▸ Data shown

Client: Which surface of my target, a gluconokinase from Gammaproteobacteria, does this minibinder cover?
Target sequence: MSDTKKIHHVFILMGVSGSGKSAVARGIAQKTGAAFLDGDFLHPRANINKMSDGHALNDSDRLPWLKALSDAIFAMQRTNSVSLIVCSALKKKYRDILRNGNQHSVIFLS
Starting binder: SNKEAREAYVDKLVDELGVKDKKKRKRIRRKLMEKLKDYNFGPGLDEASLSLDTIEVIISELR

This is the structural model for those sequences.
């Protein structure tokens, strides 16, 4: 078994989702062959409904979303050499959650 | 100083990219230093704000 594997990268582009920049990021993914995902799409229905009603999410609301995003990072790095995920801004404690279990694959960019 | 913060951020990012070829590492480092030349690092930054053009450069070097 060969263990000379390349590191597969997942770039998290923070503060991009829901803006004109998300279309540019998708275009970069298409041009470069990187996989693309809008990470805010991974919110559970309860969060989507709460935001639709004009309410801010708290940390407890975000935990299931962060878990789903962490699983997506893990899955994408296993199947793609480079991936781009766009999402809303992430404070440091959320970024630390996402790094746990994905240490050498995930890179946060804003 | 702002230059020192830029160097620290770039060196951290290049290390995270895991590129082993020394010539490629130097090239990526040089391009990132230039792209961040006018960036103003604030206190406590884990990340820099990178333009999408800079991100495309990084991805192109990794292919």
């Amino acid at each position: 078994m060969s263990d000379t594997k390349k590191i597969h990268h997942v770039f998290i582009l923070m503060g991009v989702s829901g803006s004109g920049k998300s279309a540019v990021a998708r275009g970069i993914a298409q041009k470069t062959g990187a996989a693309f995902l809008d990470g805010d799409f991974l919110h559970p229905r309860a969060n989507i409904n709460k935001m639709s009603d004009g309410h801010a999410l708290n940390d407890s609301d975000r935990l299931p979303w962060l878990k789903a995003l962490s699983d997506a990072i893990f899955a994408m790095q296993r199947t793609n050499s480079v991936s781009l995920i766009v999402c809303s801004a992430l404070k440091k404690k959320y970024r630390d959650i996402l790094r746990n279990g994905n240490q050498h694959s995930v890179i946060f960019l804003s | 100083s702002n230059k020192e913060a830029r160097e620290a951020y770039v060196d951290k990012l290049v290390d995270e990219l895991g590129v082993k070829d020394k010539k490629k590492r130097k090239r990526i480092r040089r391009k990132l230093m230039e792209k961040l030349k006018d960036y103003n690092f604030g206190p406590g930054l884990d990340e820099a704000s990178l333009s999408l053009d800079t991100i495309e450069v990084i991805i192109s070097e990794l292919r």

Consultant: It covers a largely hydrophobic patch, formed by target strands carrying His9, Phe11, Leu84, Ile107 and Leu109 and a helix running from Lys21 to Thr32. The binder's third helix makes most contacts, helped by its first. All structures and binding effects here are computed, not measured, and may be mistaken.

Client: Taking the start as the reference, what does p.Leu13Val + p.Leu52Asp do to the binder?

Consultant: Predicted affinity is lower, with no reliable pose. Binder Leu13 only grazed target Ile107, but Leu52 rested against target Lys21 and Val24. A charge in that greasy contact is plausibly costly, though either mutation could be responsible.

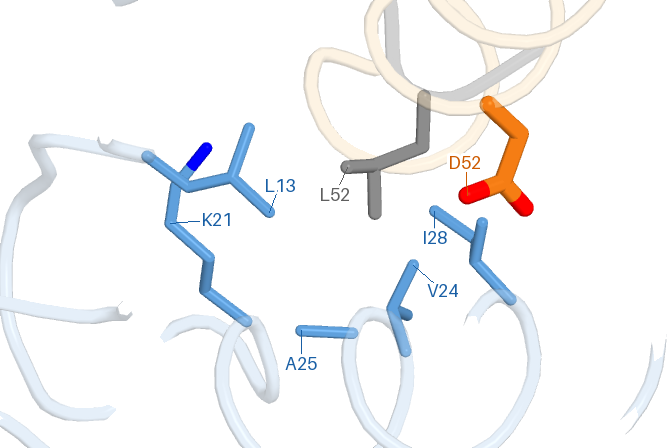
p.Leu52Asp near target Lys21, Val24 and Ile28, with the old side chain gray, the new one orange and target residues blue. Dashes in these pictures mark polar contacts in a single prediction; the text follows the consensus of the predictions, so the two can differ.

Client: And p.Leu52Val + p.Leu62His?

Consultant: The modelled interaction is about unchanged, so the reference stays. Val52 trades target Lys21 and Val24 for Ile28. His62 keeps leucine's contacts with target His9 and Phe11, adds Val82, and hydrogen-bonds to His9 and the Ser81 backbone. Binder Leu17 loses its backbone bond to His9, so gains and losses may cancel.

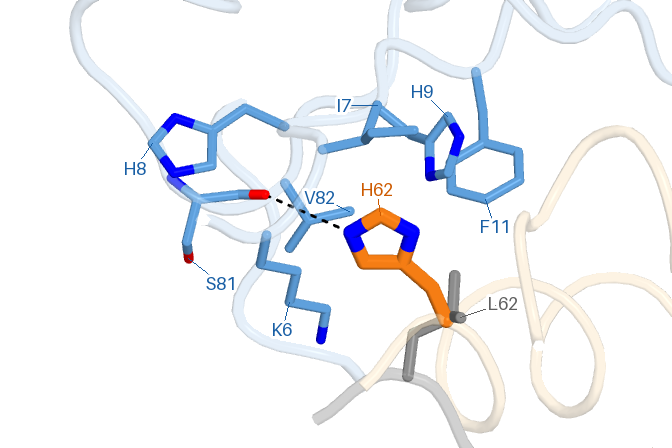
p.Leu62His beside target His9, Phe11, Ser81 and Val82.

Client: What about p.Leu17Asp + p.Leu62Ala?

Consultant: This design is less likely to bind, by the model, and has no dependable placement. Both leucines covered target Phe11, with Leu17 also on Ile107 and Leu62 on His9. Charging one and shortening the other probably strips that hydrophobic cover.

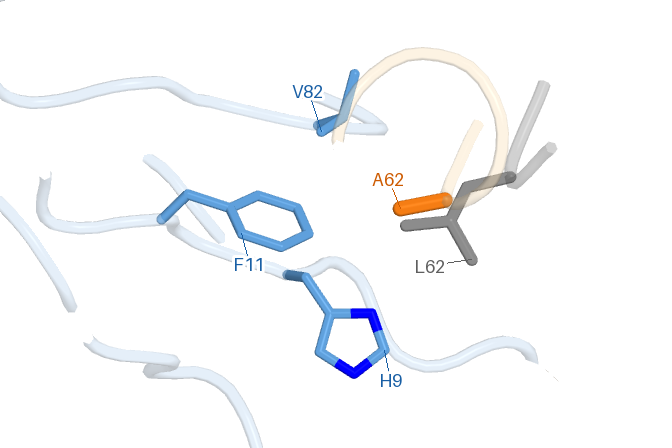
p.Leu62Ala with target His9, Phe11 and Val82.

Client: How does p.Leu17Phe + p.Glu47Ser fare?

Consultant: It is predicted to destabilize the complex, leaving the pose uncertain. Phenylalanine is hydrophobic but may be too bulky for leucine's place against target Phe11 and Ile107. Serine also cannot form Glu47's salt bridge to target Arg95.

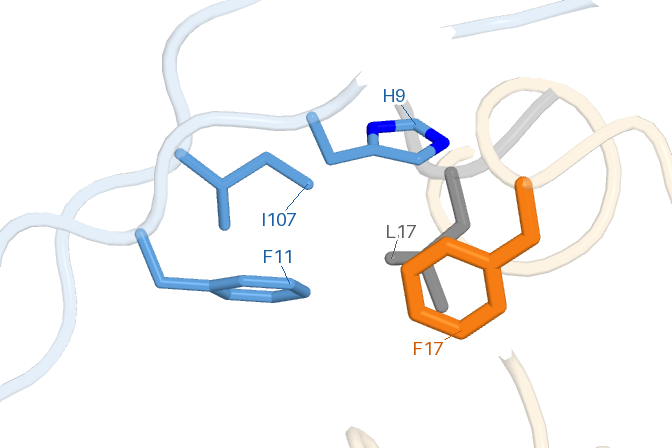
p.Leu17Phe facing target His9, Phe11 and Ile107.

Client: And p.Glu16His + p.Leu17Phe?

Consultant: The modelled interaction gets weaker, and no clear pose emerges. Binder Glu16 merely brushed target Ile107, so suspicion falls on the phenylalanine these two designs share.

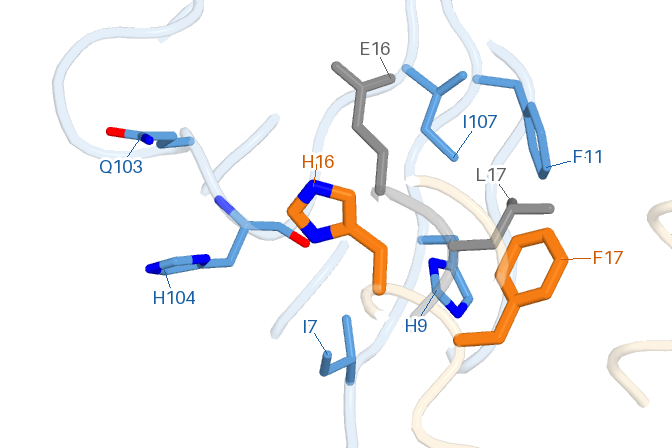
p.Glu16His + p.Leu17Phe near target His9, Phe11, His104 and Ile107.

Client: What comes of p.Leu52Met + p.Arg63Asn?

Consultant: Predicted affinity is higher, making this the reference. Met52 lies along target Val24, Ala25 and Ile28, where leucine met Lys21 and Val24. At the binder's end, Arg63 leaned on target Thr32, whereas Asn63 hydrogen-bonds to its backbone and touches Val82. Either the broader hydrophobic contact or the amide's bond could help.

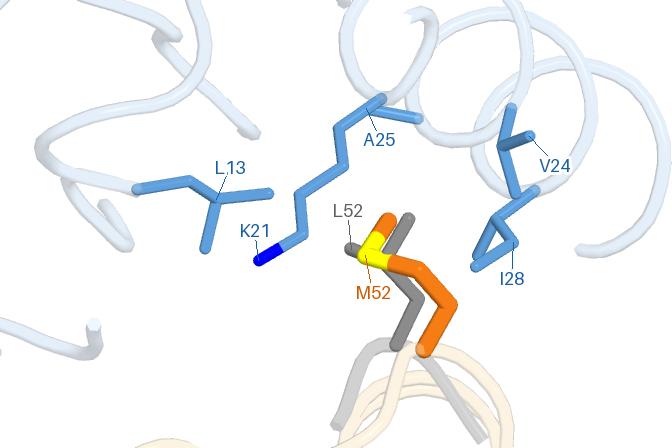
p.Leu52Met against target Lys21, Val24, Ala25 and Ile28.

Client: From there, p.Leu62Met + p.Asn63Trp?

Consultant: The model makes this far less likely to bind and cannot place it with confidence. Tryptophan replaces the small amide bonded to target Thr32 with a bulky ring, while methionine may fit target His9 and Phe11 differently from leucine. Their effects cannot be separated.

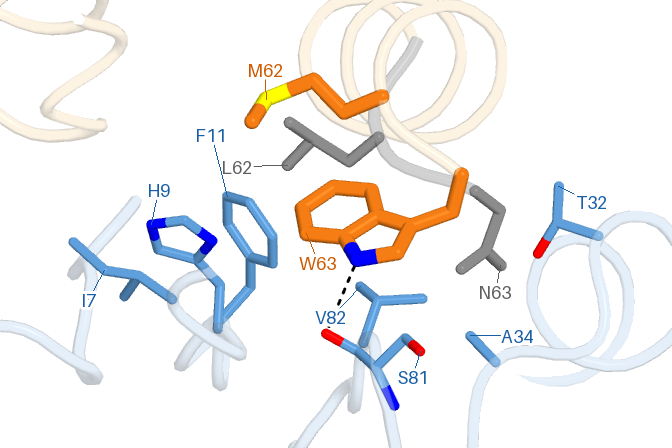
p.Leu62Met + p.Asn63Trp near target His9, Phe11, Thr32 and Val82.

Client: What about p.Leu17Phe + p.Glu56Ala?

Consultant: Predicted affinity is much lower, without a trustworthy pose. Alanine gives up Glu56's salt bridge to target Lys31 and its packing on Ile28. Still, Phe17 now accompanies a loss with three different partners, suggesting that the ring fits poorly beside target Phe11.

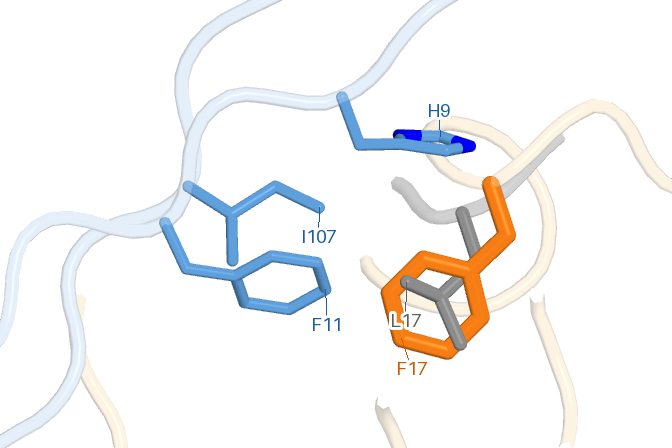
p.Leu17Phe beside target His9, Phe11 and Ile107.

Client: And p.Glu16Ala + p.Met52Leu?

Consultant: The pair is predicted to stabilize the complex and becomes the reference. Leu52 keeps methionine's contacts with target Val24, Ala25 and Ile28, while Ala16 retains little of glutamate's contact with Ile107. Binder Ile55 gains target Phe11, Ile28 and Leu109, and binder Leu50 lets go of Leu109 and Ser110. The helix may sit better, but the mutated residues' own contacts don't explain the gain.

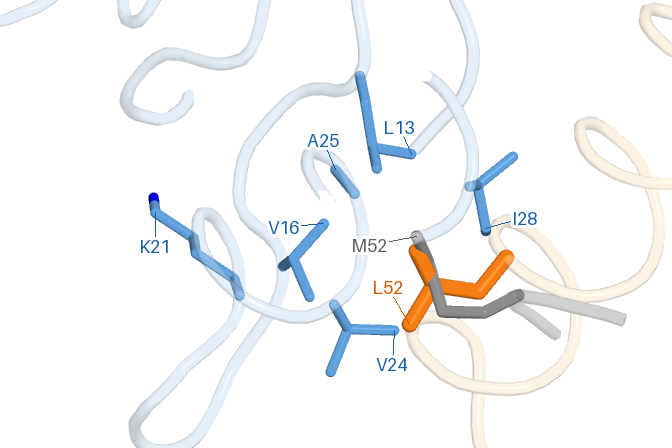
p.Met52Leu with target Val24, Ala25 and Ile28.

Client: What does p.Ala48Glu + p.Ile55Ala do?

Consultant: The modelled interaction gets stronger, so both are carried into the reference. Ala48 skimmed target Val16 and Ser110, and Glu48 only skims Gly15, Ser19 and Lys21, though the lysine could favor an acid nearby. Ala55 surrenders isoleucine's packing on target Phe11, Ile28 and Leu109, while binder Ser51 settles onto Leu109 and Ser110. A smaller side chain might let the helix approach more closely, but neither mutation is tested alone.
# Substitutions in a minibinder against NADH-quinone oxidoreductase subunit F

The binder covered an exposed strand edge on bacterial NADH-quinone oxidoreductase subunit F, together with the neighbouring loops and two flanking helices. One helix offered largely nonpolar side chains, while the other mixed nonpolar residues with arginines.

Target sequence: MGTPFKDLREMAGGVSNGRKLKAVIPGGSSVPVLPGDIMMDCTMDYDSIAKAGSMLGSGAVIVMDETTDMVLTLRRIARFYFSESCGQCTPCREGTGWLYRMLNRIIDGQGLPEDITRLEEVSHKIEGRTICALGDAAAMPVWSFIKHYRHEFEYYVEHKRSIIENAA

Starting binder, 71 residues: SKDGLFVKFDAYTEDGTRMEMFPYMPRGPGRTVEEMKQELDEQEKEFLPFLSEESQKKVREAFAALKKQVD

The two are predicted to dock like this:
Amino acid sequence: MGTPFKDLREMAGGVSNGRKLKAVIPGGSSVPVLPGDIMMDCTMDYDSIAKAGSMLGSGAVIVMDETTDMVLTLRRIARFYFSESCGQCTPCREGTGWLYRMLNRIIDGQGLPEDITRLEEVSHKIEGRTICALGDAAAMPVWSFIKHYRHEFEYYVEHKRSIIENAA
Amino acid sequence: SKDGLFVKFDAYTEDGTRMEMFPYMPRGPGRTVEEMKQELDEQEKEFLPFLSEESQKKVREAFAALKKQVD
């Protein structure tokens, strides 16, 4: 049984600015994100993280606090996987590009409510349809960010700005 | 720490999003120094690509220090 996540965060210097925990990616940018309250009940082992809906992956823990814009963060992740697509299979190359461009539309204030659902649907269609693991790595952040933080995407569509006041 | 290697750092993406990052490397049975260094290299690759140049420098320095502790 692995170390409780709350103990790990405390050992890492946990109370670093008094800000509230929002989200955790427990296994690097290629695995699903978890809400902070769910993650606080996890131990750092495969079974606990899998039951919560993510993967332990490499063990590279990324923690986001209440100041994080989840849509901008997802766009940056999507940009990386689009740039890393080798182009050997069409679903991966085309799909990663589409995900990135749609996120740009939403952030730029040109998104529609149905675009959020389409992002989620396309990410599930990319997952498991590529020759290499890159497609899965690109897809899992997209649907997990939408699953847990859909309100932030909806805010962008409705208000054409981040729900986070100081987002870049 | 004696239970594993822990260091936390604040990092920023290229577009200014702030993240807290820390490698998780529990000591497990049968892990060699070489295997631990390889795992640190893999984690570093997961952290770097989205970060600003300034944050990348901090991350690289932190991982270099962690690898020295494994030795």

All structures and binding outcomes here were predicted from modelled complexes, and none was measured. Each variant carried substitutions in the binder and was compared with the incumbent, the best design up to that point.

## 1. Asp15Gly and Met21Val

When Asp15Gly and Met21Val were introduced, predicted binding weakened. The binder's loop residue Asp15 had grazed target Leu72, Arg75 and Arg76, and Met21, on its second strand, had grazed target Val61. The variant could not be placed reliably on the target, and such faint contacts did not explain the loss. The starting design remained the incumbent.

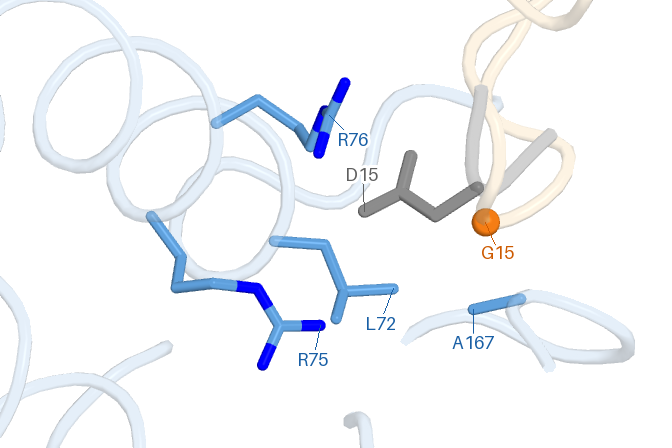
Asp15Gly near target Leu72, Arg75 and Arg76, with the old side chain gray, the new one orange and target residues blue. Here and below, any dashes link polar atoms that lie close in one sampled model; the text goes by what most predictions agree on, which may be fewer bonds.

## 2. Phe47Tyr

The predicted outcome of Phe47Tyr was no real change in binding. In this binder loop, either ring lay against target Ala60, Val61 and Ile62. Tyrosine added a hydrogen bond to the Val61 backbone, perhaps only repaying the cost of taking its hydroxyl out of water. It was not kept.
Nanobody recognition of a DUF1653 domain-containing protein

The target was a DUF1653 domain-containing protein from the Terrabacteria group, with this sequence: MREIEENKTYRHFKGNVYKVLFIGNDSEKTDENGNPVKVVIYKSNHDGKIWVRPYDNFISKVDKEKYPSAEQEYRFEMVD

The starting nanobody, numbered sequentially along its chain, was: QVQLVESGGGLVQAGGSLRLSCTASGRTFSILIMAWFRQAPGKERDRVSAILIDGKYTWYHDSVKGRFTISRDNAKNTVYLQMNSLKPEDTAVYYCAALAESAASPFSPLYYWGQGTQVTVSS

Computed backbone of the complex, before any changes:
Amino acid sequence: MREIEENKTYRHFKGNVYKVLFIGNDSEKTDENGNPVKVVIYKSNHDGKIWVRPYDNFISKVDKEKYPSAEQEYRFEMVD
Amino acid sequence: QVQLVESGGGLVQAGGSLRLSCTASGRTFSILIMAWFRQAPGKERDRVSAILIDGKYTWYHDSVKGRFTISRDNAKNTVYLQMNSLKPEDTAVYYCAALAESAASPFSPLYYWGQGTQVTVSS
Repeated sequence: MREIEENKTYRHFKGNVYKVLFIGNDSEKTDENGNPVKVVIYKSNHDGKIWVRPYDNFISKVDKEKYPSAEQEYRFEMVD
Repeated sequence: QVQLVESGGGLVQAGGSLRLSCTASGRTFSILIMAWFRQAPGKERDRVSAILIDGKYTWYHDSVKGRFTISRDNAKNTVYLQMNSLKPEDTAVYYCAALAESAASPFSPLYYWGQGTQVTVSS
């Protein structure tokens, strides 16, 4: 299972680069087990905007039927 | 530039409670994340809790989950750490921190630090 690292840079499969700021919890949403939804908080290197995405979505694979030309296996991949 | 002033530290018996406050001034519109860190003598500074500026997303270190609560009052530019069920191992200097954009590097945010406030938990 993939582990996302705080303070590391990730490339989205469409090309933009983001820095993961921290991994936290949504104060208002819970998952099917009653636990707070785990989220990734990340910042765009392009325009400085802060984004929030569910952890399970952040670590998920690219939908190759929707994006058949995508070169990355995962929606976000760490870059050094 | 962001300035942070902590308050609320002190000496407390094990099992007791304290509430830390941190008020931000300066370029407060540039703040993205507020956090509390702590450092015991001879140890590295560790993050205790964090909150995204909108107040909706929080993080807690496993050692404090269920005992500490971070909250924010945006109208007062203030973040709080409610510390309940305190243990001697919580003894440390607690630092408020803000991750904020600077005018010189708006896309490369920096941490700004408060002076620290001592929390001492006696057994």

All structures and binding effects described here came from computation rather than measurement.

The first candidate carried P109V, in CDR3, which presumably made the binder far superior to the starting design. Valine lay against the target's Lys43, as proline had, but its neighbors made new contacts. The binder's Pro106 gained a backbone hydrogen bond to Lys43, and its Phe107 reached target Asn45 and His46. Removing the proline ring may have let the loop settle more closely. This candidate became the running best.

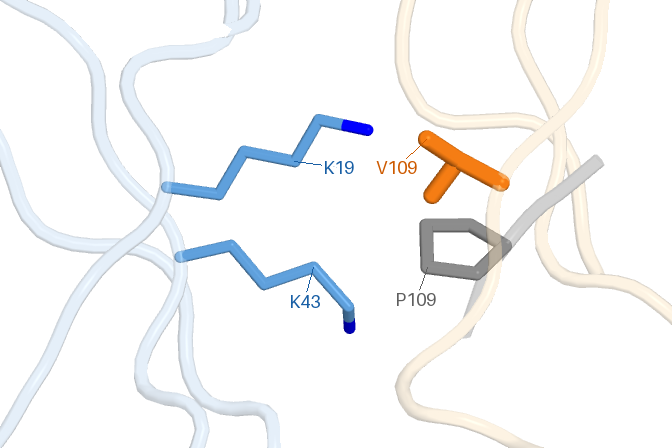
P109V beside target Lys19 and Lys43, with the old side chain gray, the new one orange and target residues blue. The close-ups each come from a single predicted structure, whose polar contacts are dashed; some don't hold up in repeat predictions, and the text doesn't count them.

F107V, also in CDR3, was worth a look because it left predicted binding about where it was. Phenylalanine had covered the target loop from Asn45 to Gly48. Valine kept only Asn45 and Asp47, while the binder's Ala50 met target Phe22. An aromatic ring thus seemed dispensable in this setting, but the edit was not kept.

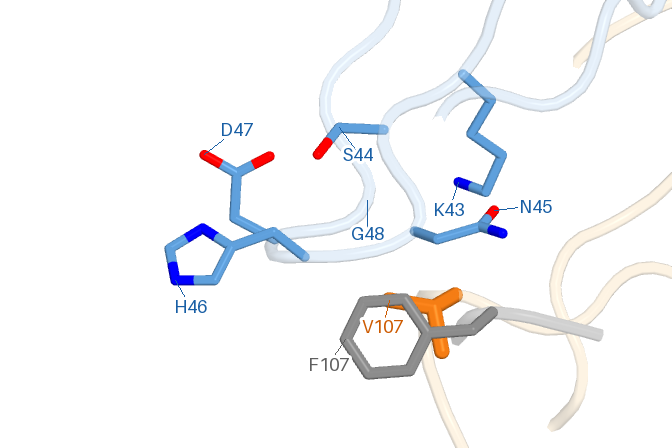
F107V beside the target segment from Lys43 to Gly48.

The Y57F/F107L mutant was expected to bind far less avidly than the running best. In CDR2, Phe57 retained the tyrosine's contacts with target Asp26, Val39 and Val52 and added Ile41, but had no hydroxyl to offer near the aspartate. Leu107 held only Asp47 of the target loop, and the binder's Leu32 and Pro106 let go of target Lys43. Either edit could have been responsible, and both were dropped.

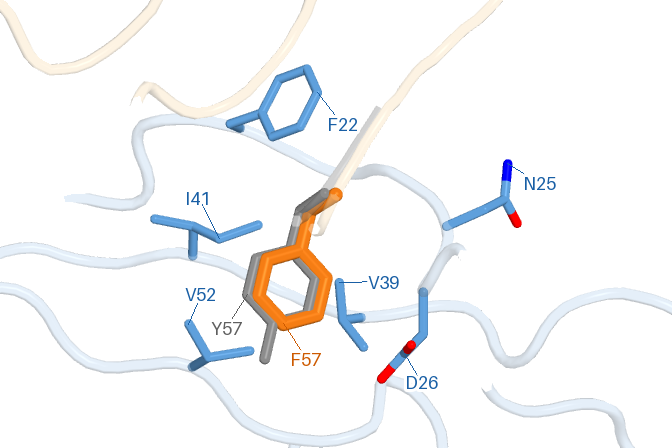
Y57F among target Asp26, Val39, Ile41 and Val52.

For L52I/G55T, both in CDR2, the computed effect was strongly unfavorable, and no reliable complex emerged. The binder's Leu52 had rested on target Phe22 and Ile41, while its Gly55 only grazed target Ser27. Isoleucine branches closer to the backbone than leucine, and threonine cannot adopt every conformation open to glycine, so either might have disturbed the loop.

▸ Required work
All lines from the one containing "The Y57F/F107L mutant" through the end of the data are to be written out exactly, with nothing added; skip the pictures.

▸ Response
The Y57F/F107L mutant was expected to bind far less avidly than the running best. In CDR2, Phe57 retained the tyrosine's contacts with target Asp26, Val39 and Val52 and added Ile41, but had no hydroxyl to offer near the aspartate. Leu107 held only Asp47 of the target loop, and the binder's Leu32 and Pro106 let go of target Lys43. Either edit could have been responsible, and both were dropped.

Y57F among target Asp26, Val39, Ile41 and Val52.

For L52I/G55T, both in CDR2, the computed effect was strongly unfavorable, and no reliable complex emerged. The binder's Leu52 had rested on target Phe22 and Ile41, while its Gly55 only grazed target Ser27. Isoleucine branches closer to the backbone than leucine, and threonine cannot adopt every conformation open to glycine, so either might have disturbed the loop.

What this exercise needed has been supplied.